#### [Exercise objective]
Your job is to return every line of the listing holding the string "hurts".

=== Section Start ===

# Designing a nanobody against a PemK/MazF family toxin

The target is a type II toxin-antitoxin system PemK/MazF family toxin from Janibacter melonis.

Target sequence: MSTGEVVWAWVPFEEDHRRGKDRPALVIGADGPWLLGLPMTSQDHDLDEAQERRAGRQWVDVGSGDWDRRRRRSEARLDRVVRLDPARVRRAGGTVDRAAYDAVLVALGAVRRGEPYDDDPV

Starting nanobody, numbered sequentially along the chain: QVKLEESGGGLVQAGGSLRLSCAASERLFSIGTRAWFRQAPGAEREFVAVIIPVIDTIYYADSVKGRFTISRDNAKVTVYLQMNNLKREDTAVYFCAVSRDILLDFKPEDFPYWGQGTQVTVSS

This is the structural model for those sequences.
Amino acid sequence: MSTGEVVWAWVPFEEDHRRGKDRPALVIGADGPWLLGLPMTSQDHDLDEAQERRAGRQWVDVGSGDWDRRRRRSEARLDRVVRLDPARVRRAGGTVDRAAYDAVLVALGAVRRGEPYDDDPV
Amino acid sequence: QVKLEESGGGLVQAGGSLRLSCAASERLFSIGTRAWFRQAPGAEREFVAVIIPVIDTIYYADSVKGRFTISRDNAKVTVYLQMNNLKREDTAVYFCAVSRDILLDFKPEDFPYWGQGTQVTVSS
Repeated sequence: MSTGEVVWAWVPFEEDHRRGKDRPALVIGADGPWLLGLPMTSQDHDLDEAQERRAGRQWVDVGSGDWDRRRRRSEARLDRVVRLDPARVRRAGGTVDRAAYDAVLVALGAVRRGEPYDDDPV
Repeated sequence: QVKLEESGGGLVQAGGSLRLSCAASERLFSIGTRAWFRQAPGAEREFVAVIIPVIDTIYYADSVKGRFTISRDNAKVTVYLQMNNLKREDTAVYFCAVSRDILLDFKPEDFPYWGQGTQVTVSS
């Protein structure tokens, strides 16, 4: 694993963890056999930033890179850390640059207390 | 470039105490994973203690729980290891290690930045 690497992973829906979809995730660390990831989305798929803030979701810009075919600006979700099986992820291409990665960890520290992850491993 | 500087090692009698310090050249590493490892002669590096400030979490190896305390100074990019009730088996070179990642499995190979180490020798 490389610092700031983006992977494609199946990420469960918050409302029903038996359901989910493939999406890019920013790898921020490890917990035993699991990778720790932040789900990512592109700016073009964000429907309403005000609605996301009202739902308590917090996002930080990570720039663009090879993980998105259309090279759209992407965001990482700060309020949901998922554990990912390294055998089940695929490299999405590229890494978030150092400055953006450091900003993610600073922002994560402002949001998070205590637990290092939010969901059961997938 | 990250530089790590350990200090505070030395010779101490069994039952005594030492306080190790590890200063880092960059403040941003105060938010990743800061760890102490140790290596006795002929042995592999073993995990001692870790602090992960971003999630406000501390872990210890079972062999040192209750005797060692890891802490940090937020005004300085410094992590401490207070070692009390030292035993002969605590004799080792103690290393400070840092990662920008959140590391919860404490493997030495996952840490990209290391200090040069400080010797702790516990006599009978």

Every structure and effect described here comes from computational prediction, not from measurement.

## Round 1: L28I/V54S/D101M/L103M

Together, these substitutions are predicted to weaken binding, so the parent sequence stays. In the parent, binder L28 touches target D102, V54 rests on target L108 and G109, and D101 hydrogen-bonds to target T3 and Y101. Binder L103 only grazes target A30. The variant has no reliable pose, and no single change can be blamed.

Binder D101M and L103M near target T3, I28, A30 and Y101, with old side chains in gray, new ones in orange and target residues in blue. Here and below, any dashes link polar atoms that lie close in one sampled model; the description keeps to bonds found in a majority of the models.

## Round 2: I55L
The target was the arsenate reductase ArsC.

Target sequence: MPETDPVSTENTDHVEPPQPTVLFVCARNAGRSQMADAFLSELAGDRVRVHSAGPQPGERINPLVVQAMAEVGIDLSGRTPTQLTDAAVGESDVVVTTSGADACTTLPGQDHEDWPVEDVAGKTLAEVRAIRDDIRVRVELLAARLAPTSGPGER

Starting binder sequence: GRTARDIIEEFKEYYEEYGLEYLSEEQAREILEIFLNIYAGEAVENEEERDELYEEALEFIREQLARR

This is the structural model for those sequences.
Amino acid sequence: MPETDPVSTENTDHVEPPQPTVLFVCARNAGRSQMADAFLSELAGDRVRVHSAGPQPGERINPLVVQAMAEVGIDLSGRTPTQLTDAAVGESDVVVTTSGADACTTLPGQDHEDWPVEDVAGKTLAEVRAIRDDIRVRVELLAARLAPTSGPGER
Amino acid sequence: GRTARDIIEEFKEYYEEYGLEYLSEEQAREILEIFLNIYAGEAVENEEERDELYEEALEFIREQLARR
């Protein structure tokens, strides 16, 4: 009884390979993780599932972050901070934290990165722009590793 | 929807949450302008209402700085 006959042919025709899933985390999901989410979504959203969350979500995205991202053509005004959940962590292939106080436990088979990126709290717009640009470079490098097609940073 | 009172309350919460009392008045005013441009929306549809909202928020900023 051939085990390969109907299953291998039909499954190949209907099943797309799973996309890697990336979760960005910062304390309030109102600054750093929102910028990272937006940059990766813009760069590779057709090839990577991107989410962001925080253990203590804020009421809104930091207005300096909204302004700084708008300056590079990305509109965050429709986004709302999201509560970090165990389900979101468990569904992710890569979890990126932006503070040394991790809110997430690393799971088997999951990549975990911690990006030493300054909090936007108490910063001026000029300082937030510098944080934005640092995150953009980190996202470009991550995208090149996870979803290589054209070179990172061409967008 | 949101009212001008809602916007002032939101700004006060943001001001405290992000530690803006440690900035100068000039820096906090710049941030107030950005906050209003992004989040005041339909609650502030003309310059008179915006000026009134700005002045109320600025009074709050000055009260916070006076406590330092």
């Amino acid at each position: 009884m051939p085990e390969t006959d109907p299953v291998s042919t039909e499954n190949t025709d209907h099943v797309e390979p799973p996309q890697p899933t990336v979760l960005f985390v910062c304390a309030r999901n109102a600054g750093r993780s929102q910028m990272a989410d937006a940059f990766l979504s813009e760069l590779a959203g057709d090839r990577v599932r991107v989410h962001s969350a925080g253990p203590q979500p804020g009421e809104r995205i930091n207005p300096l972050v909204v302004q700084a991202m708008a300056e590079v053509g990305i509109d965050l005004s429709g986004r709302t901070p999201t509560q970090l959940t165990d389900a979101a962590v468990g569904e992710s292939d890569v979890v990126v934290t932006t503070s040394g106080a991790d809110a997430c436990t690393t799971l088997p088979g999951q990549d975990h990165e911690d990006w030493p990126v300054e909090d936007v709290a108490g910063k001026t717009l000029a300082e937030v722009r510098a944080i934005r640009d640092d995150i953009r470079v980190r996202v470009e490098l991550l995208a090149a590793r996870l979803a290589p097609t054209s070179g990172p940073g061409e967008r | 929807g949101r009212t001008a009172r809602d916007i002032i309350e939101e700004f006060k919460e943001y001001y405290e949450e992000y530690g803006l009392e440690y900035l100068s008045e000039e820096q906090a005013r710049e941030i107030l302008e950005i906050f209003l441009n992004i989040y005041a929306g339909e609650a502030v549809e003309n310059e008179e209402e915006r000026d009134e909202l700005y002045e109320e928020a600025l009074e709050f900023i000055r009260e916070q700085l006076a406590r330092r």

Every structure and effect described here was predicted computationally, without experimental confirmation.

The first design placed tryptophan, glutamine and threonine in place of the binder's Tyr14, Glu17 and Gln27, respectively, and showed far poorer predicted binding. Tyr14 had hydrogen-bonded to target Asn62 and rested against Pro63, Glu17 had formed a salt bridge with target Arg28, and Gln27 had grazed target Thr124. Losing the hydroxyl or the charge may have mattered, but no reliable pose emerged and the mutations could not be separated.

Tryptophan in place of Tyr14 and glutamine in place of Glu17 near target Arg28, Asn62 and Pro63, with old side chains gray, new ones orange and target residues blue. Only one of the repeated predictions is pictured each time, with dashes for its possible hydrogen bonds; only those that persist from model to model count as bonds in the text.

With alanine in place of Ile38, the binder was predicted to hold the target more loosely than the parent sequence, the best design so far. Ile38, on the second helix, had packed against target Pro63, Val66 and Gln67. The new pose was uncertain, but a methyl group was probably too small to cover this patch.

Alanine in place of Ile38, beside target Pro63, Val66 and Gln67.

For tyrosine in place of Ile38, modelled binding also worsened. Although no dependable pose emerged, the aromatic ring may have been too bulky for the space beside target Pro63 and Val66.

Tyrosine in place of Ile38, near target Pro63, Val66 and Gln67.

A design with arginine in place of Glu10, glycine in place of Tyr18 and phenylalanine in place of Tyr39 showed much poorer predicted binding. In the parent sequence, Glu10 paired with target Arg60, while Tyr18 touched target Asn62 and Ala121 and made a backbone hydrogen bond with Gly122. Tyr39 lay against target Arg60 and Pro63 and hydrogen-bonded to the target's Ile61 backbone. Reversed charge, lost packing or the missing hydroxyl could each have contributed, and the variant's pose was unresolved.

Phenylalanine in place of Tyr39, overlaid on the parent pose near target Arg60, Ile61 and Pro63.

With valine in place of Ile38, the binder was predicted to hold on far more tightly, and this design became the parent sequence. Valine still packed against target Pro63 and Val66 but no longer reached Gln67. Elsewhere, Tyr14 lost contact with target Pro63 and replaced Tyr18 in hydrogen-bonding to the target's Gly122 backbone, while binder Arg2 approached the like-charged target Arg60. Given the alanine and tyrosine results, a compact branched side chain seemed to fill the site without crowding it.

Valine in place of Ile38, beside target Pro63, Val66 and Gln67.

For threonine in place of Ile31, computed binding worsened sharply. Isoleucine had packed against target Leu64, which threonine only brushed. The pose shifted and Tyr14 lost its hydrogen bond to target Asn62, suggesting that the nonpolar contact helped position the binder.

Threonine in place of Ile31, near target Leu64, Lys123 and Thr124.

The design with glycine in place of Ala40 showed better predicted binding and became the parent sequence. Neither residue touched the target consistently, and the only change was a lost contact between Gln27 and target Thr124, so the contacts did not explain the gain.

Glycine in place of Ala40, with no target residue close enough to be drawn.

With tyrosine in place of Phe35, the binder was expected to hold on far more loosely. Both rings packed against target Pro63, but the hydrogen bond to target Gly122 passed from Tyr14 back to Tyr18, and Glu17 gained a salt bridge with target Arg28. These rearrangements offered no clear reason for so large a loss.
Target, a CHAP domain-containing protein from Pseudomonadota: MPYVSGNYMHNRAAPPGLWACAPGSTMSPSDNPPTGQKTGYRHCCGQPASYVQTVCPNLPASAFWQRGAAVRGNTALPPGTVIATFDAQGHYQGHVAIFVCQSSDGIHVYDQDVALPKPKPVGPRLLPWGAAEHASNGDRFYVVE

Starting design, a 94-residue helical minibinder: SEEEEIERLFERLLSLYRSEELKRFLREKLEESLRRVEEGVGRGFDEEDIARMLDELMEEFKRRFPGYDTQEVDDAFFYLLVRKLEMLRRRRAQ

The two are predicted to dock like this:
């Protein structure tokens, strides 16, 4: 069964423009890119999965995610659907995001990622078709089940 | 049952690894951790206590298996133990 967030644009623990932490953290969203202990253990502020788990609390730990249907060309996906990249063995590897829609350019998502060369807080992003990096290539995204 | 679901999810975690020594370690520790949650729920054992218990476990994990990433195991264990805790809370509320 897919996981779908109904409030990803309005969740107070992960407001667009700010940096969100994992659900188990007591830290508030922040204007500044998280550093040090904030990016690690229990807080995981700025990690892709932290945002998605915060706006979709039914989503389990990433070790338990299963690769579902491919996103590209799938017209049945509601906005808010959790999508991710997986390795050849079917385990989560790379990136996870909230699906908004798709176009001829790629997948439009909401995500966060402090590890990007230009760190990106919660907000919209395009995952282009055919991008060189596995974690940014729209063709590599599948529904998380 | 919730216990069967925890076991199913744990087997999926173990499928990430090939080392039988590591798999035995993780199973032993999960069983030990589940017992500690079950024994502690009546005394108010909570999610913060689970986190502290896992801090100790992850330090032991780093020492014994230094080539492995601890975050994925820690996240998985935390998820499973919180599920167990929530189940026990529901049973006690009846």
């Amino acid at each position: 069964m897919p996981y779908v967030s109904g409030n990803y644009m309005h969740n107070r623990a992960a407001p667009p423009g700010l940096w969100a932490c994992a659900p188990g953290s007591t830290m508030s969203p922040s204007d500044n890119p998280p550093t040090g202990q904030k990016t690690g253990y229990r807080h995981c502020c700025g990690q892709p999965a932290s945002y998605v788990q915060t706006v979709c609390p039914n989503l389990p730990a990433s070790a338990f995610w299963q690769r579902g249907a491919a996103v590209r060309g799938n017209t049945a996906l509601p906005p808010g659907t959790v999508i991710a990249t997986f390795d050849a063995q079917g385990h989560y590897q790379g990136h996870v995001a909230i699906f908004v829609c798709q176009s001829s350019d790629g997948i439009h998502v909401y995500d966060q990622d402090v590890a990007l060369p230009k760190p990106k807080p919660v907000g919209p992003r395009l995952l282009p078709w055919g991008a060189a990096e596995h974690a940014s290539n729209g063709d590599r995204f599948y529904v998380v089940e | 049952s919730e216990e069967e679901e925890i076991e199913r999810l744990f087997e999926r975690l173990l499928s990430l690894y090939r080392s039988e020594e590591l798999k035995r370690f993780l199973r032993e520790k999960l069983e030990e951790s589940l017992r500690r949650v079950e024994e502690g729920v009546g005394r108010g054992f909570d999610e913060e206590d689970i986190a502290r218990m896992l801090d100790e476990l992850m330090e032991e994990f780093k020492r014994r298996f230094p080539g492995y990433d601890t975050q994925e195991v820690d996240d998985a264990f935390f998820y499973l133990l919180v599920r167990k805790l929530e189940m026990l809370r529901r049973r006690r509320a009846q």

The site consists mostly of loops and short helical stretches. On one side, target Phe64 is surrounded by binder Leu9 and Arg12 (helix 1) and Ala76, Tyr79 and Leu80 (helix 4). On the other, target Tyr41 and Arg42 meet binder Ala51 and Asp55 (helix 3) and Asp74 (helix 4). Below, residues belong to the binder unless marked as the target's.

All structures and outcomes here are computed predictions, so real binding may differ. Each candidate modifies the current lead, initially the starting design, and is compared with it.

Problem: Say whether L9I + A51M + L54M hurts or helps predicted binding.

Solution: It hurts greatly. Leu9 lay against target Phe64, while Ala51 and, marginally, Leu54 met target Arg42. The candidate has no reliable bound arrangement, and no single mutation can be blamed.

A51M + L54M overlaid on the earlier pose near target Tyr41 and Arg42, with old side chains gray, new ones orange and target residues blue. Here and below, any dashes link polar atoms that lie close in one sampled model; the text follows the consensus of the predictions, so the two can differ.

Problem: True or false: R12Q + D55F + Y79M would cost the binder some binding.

=== Section End ===

#### [Task result]
Problem: Say whether L9I + A51M + L54M hurts or helps predicted binding.
Solution: It hurts greatly. Leu9 lay against target Phe64, while Ala51 and, marginally, Leu54 met target Arg42. The candidate has no reliable bound arrangement, and no single mutation can be blamed.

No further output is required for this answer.